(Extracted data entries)
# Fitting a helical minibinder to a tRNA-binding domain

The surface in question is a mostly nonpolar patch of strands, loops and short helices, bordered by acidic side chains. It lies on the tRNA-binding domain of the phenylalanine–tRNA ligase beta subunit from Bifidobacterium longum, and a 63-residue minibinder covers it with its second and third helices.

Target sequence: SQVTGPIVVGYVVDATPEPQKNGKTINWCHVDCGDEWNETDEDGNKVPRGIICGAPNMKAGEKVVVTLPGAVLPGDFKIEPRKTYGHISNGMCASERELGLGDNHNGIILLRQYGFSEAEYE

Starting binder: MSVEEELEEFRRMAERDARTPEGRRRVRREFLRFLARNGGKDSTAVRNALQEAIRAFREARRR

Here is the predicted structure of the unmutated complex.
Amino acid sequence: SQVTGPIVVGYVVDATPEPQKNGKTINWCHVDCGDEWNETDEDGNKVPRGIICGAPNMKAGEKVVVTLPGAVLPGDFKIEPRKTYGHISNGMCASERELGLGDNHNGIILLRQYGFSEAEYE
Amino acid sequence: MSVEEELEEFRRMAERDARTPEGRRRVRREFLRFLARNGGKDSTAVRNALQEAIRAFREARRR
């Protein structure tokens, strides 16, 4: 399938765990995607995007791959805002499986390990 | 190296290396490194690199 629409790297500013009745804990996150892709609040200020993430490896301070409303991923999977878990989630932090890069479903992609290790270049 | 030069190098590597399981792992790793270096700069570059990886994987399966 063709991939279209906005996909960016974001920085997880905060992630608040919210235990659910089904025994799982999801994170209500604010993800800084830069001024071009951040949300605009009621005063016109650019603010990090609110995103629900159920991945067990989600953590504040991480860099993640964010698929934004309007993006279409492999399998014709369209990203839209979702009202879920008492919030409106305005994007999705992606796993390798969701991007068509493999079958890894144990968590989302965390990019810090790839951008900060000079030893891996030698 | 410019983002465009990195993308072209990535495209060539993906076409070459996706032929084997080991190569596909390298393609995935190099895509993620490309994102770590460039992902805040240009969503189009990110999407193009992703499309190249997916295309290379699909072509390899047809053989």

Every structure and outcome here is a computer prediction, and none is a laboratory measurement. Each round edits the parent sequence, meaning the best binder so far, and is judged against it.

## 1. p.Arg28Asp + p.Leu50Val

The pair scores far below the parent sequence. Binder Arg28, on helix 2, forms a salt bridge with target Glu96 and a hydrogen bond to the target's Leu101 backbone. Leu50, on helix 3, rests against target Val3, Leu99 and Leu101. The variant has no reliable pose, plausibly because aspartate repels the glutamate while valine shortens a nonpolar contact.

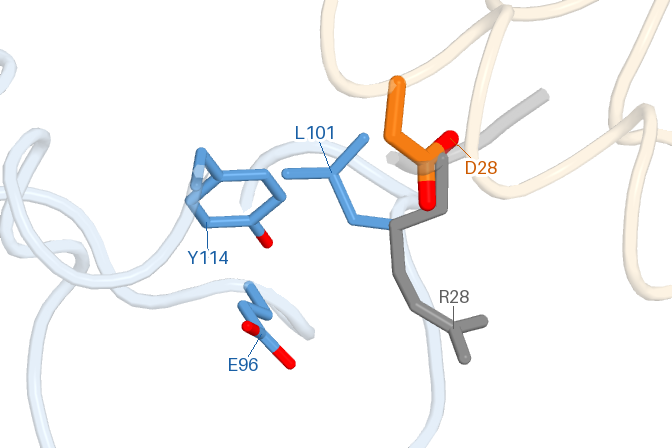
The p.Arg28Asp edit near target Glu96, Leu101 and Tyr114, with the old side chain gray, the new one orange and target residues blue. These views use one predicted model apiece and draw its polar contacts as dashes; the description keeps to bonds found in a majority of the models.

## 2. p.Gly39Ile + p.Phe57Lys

--

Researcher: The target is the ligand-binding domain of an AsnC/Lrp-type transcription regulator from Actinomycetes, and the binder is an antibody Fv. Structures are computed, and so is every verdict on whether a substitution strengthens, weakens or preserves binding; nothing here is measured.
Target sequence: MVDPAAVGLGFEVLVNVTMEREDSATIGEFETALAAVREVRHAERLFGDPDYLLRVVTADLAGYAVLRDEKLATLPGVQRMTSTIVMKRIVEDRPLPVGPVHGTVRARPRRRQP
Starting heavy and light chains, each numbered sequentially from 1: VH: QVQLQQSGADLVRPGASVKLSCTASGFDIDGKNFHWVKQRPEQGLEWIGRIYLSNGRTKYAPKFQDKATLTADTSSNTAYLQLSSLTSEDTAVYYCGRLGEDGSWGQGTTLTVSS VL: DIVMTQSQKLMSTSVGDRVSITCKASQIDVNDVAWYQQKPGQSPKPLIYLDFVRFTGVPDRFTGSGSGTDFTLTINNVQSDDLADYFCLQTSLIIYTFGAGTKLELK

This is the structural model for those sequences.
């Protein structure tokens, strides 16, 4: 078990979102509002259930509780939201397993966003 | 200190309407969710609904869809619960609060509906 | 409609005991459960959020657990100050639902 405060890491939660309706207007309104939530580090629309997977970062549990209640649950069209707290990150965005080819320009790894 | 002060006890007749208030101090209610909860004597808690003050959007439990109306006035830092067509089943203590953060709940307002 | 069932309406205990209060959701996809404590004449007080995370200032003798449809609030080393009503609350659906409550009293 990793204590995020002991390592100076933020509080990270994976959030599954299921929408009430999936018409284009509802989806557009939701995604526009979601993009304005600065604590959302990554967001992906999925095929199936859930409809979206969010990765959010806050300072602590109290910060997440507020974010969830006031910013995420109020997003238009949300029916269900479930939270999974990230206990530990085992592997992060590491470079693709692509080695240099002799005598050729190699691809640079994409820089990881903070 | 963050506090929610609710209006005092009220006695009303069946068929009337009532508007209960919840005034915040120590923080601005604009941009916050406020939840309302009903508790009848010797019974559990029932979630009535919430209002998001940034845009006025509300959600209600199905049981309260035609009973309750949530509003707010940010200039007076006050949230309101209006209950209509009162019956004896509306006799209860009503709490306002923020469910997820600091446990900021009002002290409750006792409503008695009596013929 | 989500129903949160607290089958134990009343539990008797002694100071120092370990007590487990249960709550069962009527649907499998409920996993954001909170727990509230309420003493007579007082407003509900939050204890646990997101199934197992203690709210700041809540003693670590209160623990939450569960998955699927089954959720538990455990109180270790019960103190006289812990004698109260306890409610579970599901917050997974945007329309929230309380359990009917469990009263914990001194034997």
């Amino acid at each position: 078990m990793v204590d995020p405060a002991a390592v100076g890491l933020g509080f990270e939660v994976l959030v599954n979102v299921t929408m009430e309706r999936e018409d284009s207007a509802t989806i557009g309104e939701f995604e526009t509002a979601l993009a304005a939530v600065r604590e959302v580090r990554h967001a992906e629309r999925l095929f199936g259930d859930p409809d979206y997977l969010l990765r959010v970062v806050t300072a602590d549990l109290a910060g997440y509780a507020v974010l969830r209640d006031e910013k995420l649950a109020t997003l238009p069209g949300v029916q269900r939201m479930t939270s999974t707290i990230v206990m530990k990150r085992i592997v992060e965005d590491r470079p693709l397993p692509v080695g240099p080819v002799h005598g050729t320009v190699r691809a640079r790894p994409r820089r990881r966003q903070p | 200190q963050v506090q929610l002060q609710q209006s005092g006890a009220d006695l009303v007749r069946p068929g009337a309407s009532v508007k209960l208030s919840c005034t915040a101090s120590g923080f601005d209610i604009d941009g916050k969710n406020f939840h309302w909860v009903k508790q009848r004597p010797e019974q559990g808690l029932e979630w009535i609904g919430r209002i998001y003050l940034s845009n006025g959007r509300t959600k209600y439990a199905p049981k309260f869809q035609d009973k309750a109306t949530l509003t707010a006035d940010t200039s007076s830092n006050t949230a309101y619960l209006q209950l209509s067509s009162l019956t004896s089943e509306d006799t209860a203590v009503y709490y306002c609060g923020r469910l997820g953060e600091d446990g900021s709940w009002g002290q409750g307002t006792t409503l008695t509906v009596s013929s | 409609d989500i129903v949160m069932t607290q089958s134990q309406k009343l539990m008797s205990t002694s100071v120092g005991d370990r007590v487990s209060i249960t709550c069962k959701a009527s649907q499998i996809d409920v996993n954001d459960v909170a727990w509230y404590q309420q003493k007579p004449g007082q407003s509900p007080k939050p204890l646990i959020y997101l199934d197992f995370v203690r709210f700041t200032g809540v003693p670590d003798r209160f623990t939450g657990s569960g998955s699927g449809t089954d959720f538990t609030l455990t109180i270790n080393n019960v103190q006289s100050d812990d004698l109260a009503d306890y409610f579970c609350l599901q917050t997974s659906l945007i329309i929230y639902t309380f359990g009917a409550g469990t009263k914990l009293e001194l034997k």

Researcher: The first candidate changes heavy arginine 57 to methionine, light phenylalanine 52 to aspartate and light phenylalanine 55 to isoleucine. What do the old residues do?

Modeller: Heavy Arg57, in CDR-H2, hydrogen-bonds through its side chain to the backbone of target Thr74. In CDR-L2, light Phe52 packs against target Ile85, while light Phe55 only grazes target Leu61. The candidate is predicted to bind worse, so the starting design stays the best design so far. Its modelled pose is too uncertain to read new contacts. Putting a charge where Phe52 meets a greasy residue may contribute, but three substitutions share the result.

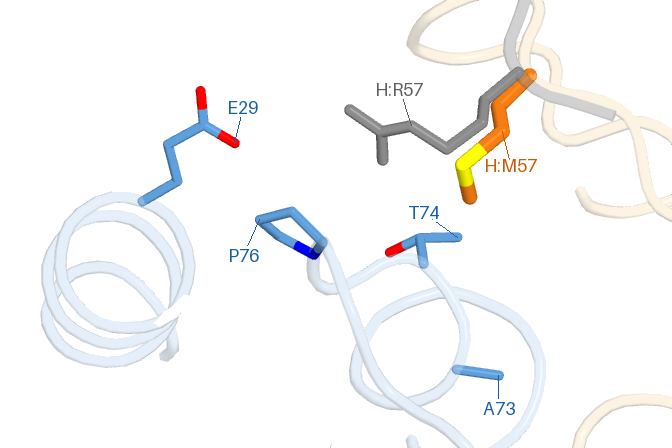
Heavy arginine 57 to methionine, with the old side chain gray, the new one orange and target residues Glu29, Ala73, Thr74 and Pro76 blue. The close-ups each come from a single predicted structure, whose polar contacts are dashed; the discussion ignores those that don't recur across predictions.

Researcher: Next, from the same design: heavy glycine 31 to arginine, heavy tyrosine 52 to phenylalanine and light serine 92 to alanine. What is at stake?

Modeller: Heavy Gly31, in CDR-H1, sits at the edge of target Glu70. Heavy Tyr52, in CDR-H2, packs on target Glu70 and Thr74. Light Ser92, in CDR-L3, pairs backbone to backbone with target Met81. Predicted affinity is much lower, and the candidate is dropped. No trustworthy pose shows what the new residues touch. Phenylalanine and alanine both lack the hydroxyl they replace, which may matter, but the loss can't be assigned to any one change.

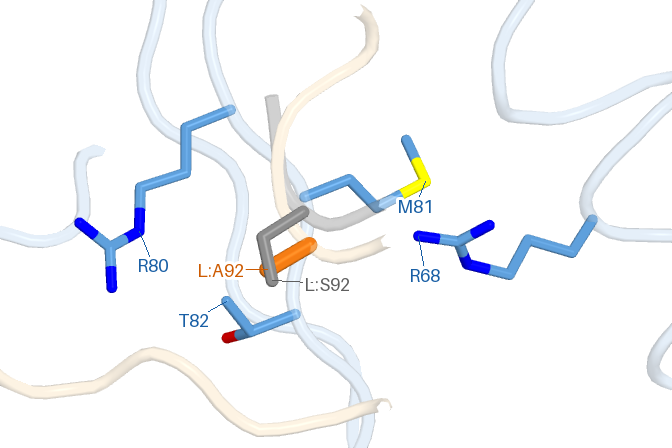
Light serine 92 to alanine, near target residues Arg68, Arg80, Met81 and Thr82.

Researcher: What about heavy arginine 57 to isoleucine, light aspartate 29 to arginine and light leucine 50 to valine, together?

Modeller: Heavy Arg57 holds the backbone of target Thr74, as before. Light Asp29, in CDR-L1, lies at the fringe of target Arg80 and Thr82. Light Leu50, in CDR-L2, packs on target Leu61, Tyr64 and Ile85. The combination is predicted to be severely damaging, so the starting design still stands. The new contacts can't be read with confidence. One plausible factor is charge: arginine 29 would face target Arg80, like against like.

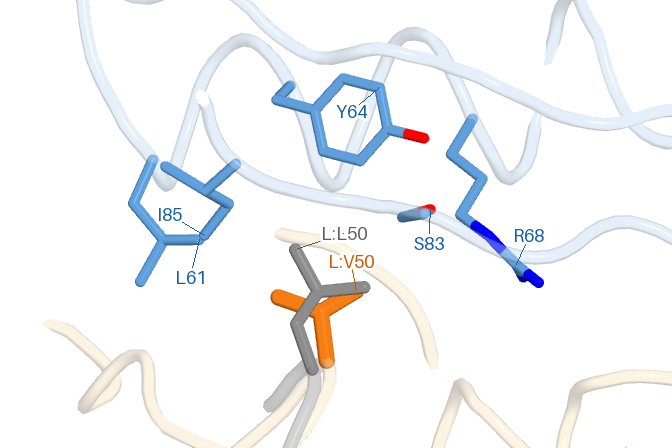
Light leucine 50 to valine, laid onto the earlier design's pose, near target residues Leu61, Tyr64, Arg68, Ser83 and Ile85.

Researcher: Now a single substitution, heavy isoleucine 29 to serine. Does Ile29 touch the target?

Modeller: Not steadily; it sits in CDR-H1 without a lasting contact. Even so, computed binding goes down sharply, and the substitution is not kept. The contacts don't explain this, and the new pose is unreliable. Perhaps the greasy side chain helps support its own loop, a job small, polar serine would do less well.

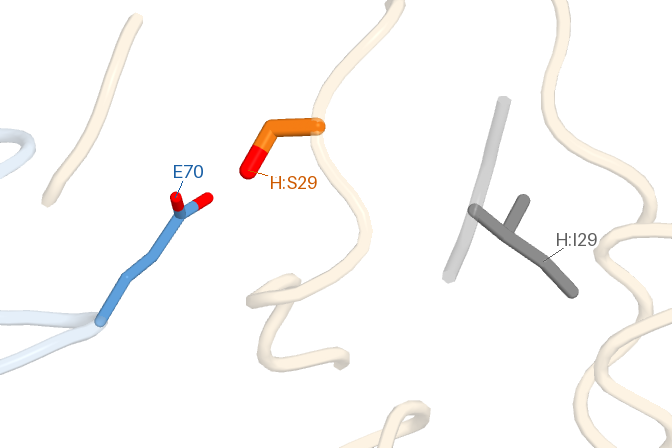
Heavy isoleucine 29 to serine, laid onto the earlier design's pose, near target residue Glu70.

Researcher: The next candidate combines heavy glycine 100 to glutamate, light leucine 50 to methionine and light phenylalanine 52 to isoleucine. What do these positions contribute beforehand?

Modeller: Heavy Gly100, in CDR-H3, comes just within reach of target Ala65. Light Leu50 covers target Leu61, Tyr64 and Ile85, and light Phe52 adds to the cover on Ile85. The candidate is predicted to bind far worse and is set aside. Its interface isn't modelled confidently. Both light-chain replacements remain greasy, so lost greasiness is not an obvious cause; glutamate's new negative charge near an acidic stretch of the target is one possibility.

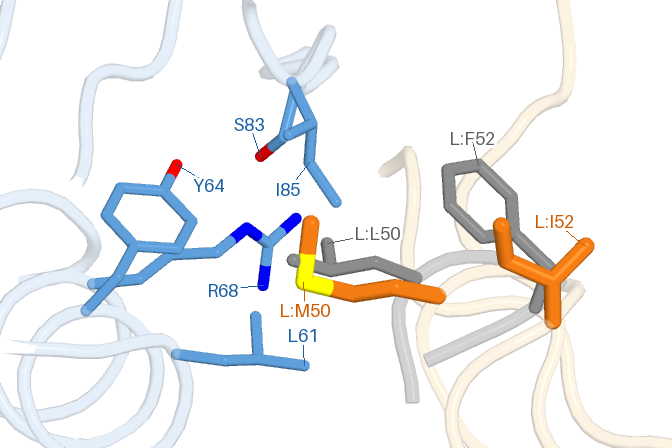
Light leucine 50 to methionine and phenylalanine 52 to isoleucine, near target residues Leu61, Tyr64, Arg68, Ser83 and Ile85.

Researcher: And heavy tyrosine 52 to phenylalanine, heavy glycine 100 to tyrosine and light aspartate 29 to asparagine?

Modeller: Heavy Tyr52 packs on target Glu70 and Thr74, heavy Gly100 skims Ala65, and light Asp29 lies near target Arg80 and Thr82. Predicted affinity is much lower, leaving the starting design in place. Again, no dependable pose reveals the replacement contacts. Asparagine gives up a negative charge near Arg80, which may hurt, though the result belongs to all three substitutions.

■ Work request ■
Your task is to restate, word for word, only those lines above that fall between the line holding "The p.Arg28Asp edit" and the line holding "## 2. p.Gly39Ile + p.Phe57Lys", inclusive.

■ Solution to the exercise ■
The p.Arg28Asp edit near target Glu96, Leu101 and Tyr114, with the old side chain gray, the new one orange and target residues blue. These views use one predicted model apiece and draw its polar contacts as dashes; the description keeps to bonds found in a majority of the models.

## 2. p.Gly39Ile + p.Phe57Lys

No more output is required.